A grenade is placed in the tread of the tank to immobilize it at 1.15.35. When Paul is running away from the flamethrowers at 1.16.50, the tread appears undamaged.
A German soldier/officer walks through water and a lot of mud to enter a barracks at night full of sleeping soldiers. He walks in and tells the soldiers to pack their bags & bedding, preparing the regiment to advance to the front firing position. However, his boots are apparently dry with no mud on them as he walks through the barracks.
The piece of the poster with the actress doesn't deteriorate when seen the second time, despite the humid weather. Moreover, the creases have disappeared and it's shown dry and smooth hanging from the nail in the trench.

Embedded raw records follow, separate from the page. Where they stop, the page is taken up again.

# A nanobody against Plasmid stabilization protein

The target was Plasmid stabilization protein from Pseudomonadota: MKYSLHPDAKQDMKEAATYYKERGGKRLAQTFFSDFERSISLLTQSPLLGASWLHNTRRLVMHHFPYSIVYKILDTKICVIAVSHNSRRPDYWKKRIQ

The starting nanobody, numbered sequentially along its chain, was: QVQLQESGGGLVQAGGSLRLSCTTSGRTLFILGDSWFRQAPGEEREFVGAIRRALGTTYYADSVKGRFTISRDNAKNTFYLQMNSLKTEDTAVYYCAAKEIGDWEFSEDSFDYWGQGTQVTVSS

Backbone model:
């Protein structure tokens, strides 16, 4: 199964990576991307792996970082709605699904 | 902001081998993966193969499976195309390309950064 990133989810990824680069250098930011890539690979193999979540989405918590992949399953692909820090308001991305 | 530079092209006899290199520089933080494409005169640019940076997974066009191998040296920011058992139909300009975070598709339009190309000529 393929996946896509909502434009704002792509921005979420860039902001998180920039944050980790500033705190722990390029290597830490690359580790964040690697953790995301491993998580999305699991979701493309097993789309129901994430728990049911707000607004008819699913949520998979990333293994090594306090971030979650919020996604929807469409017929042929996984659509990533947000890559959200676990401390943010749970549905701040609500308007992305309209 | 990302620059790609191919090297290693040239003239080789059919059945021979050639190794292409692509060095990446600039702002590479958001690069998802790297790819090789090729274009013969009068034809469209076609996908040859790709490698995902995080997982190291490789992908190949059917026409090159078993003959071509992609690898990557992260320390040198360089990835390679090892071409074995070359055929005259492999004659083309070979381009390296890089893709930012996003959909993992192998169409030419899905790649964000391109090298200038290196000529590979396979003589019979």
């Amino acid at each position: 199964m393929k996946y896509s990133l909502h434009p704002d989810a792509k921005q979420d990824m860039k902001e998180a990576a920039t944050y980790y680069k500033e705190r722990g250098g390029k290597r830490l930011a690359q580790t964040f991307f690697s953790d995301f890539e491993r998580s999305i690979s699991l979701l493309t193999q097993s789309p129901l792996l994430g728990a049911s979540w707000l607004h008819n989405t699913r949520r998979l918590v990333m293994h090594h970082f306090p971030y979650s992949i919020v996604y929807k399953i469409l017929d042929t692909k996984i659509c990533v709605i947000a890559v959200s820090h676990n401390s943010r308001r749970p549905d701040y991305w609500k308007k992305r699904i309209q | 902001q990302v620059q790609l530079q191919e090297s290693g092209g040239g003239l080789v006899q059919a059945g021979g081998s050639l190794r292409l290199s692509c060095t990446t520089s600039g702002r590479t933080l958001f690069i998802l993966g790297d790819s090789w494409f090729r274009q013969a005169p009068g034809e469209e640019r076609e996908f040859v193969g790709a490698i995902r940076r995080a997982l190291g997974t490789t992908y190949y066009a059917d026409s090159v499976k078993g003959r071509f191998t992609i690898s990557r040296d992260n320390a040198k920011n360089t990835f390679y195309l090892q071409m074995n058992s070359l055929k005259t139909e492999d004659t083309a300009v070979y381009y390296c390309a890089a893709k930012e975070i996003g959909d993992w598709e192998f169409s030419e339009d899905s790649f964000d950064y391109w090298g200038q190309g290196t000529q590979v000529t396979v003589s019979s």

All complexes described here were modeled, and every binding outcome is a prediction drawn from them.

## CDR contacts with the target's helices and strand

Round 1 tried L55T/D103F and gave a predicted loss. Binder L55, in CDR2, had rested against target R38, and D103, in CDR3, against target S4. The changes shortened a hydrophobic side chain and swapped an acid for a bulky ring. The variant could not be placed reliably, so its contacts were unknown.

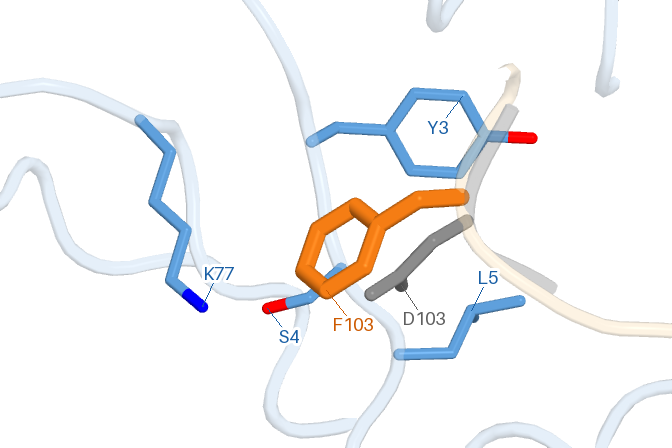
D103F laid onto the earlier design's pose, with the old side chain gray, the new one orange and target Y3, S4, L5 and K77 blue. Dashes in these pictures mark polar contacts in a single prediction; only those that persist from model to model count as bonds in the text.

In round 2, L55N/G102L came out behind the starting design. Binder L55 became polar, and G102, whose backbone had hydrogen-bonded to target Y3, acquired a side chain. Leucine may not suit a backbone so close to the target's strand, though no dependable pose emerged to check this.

As the tanks approach, Paul and comrades hurry along a trench lined on the rear-side with troops standing on a shelf and pointing their rifles. In the next shot, all these troops are gone.
After surviving a bunker collapsing during artillery, Paul is uncovered from the rubble and directly to his right is face-down Ludwig (who had been sitting to Paul's right prior to the collapse). Beside the corpse is a pair of glasses, the same Ludwig wore.

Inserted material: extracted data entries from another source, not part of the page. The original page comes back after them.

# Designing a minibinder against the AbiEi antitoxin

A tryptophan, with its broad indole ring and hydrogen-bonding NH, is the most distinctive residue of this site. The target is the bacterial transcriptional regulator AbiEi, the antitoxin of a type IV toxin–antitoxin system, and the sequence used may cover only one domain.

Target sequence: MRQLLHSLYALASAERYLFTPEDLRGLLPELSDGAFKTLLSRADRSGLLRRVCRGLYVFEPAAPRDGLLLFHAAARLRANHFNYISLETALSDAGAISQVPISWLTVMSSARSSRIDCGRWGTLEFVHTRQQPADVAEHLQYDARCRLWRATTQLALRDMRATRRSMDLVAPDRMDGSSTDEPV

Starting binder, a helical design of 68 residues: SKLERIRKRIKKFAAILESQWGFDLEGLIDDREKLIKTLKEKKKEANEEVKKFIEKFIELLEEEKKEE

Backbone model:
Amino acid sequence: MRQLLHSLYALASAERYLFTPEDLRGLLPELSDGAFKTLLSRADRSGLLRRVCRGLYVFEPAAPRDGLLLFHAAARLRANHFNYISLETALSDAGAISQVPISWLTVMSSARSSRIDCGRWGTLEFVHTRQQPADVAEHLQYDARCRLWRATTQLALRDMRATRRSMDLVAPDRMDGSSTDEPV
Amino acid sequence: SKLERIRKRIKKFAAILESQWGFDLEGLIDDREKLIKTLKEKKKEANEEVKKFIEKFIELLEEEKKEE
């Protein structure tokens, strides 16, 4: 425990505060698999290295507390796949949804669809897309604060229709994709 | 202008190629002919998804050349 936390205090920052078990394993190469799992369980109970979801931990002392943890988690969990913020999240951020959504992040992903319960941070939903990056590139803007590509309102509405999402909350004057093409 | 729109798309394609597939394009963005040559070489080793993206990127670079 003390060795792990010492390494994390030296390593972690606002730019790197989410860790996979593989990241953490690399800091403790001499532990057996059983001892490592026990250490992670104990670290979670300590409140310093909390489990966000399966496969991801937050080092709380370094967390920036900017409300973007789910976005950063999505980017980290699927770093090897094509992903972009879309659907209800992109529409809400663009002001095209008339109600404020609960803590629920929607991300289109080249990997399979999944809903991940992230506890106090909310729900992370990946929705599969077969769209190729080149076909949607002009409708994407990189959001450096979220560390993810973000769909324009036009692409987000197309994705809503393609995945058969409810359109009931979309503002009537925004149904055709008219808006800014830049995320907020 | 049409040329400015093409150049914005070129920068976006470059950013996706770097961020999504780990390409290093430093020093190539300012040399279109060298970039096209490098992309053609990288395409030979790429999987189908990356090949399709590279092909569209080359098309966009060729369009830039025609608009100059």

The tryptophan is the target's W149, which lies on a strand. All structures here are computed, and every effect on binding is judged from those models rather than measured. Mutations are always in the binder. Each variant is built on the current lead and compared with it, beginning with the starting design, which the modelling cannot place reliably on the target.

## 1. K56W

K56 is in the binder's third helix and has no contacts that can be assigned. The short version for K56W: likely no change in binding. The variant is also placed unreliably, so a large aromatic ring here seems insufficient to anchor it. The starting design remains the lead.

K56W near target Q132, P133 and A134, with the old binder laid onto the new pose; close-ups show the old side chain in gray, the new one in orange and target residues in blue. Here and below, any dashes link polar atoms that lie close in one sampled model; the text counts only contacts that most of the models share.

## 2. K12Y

A few moments later, Paul is walking down the trench, far from the collapsed bunker, and finds Ludwig's body in the mud, different from the corpse under the rubble.

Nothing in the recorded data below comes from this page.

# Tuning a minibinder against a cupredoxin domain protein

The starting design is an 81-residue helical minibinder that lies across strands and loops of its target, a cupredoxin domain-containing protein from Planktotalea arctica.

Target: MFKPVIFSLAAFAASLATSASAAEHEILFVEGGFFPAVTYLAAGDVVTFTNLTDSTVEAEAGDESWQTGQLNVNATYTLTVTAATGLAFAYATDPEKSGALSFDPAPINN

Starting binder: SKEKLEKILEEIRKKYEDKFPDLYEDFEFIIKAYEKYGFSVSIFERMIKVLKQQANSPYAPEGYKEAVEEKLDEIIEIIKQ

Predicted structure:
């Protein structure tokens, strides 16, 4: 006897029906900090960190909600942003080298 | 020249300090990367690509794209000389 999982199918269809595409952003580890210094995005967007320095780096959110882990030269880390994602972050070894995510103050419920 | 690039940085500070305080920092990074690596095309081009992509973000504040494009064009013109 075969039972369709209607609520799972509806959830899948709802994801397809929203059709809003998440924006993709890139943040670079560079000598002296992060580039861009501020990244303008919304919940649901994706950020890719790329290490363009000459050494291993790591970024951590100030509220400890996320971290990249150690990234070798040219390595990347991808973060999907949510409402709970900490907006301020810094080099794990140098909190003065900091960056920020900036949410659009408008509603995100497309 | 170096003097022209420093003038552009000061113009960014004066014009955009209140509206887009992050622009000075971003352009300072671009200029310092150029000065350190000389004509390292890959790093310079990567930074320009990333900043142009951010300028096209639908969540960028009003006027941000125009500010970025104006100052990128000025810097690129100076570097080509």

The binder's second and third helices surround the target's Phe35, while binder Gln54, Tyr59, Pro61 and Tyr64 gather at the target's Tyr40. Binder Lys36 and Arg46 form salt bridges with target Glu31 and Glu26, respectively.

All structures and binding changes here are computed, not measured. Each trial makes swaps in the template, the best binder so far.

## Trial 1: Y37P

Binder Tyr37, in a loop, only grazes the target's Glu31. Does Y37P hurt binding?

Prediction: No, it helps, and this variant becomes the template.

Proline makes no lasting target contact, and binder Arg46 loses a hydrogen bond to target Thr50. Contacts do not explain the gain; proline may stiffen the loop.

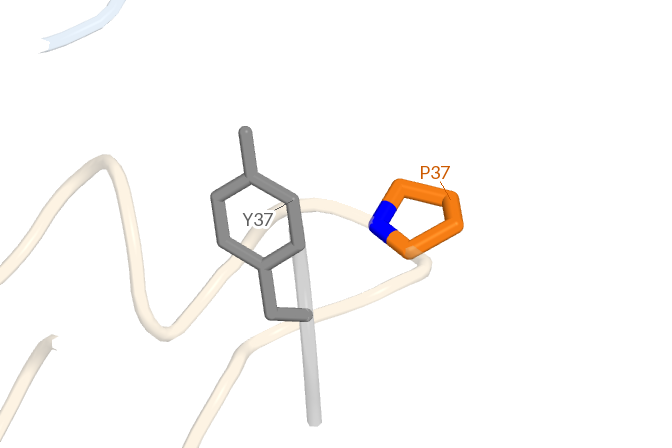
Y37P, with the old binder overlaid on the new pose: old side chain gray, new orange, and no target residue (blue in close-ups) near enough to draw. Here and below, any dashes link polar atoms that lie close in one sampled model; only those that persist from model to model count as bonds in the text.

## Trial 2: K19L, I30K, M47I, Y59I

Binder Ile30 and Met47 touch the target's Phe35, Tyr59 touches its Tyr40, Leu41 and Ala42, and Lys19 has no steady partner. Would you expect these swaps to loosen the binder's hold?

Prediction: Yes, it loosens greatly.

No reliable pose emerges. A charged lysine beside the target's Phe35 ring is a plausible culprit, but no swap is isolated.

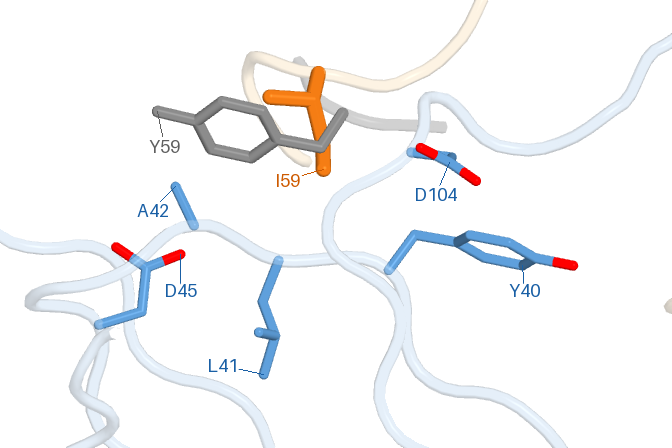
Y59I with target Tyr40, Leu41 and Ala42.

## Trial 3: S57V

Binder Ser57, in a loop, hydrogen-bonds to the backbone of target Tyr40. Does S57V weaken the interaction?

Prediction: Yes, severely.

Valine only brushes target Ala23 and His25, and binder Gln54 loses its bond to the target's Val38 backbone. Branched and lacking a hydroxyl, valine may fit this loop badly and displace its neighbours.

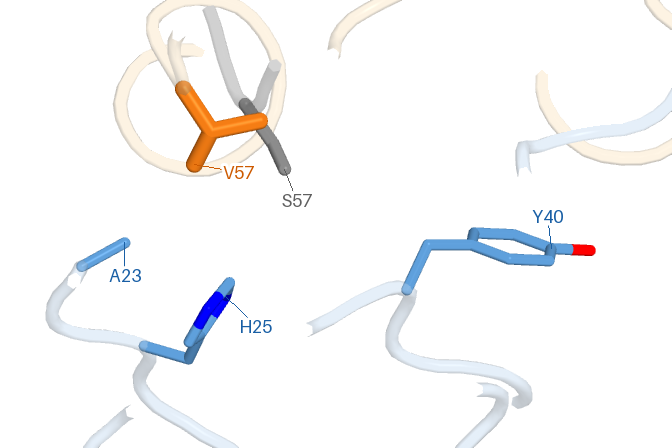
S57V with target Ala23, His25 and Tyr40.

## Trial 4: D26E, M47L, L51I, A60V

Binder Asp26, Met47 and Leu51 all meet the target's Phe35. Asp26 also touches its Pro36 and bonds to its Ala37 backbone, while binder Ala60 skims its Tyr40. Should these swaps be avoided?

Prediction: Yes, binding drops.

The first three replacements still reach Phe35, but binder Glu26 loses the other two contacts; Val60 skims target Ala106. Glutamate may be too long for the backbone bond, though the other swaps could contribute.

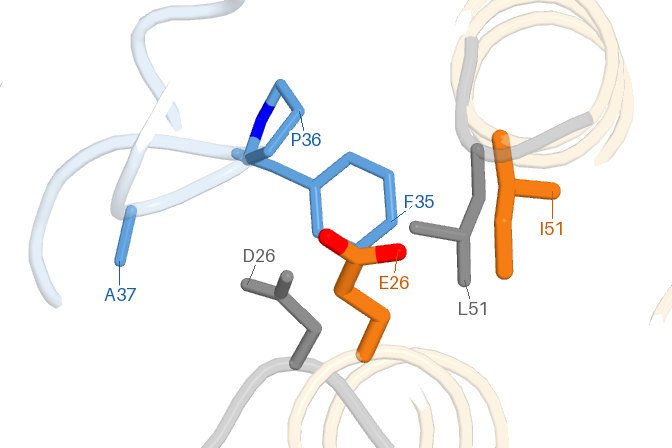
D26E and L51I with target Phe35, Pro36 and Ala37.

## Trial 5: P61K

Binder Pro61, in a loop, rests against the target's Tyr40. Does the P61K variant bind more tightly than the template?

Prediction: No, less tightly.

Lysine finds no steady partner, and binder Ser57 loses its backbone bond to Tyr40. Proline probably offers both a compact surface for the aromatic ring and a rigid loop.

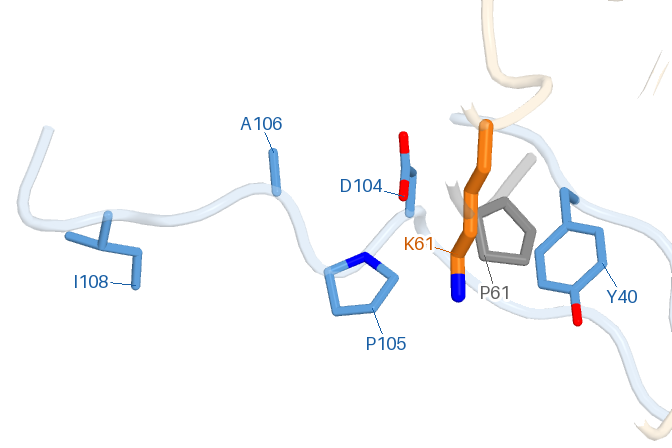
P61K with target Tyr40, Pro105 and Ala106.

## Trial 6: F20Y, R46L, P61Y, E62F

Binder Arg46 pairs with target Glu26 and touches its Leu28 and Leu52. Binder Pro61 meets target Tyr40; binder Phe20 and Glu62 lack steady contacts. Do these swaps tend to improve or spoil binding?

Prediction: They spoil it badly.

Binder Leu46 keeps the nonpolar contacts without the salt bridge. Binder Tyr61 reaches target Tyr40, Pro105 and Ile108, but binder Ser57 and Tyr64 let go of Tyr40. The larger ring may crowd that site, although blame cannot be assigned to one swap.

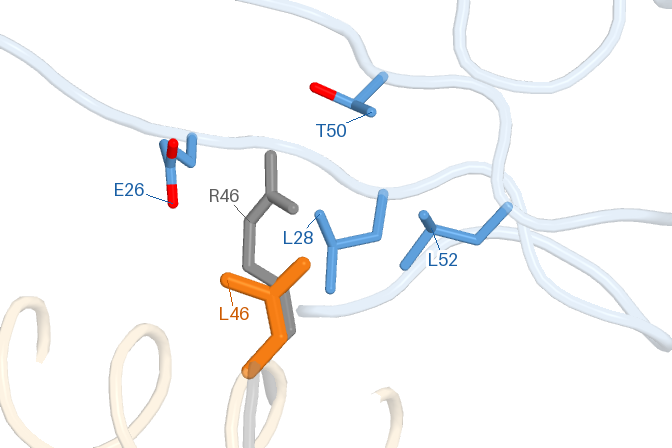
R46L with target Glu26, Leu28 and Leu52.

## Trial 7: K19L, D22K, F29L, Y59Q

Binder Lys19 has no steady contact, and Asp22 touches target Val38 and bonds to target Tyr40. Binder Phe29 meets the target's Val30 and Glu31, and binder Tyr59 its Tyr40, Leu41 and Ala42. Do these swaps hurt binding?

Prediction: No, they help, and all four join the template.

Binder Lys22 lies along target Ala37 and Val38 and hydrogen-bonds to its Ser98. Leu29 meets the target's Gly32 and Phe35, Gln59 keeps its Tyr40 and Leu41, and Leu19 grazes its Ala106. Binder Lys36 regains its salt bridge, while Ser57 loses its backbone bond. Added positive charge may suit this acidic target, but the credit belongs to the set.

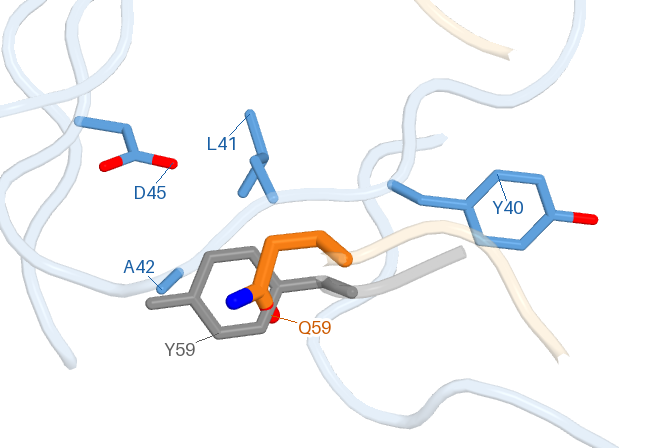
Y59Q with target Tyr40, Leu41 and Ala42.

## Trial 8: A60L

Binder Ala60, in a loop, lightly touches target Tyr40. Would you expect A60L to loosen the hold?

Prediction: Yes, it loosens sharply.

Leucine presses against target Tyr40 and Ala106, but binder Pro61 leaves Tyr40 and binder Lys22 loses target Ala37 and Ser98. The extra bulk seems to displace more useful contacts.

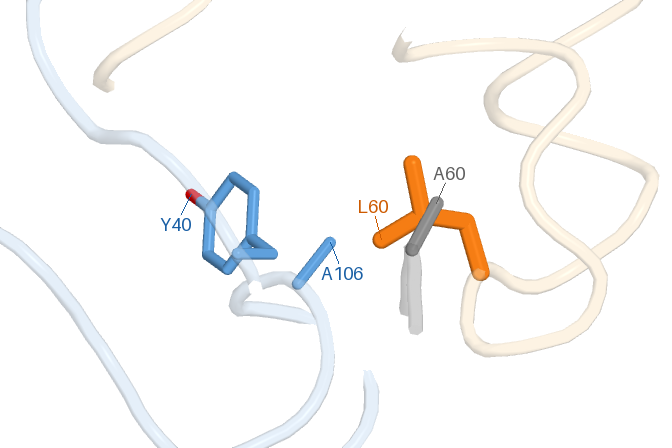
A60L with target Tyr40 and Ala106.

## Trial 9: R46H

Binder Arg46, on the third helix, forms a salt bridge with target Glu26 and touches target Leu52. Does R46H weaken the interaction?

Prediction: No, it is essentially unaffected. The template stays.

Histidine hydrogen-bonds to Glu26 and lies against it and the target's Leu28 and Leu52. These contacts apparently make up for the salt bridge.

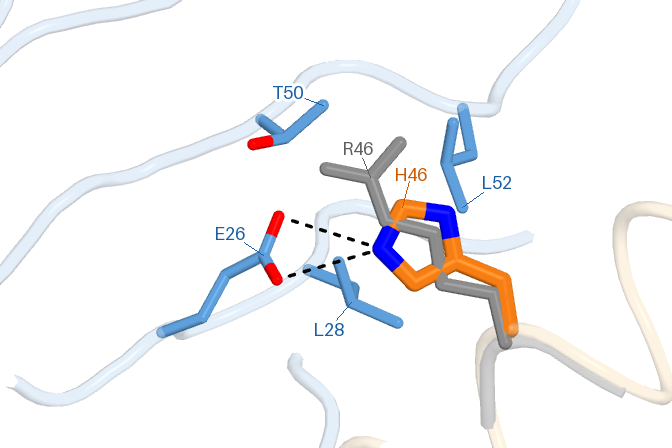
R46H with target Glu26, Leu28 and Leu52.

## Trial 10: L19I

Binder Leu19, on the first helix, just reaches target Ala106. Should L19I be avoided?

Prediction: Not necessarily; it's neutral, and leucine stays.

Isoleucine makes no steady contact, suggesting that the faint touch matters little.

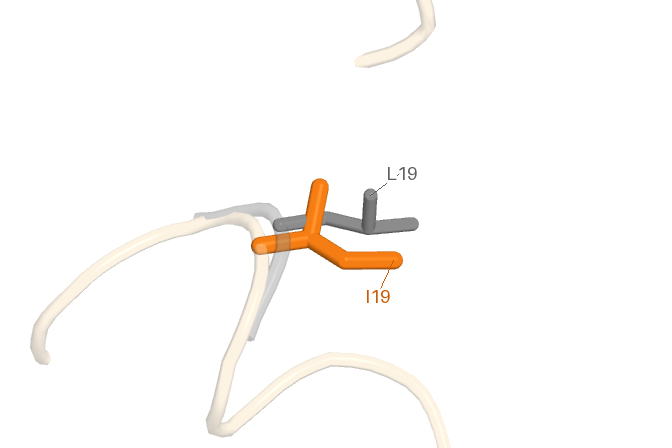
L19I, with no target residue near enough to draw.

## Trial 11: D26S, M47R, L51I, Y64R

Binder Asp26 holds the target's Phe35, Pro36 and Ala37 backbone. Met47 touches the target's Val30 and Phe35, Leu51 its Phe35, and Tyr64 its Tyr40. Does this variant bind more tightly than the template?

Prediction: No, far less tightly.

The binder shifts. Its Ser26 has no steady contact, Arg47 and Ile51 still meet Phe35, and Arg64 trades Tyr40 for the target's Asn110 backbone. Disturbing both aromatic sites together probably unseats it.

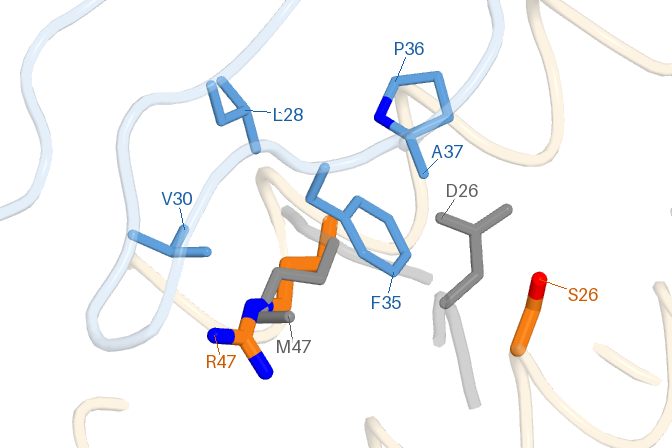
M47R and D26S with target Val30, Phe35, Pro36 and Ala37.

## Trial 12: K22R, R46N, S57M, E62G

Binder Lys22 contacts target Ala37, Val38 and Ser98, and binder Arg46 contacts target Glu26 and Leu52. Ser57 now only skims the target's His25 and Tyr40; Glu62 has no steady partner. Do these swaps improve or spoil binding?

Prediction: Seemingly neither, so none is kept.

A few moments later, Paul is walking down the trench, far from the collapsed bunker, and finds Ludwig's body in the mud, different from the corpse under the rubble.
By November 1918, the war had evolved into movement over terrain that had not been fought over for years. It was called the Foxhole War by then instead of the trench war. The German army was in retreat over open ground, not in carefully prepared trench positions.
Therefore the battle scenes during the Armistice meeting are set in a completely wrong type of landscape. The landscape is that of the later battle of the Somme in 1916, or of Third Ypres in 1917.
On top of that, as seems usual with WWI movies, the trenches are too wide.
The St. Chamond tanks have wrong road wheels, obviously belonging to more modern, WWII era tanks.
At the end of the shell-crater scene, swifts are heard calling. It's November - and all swifts will have left northern Europe 3 months ago.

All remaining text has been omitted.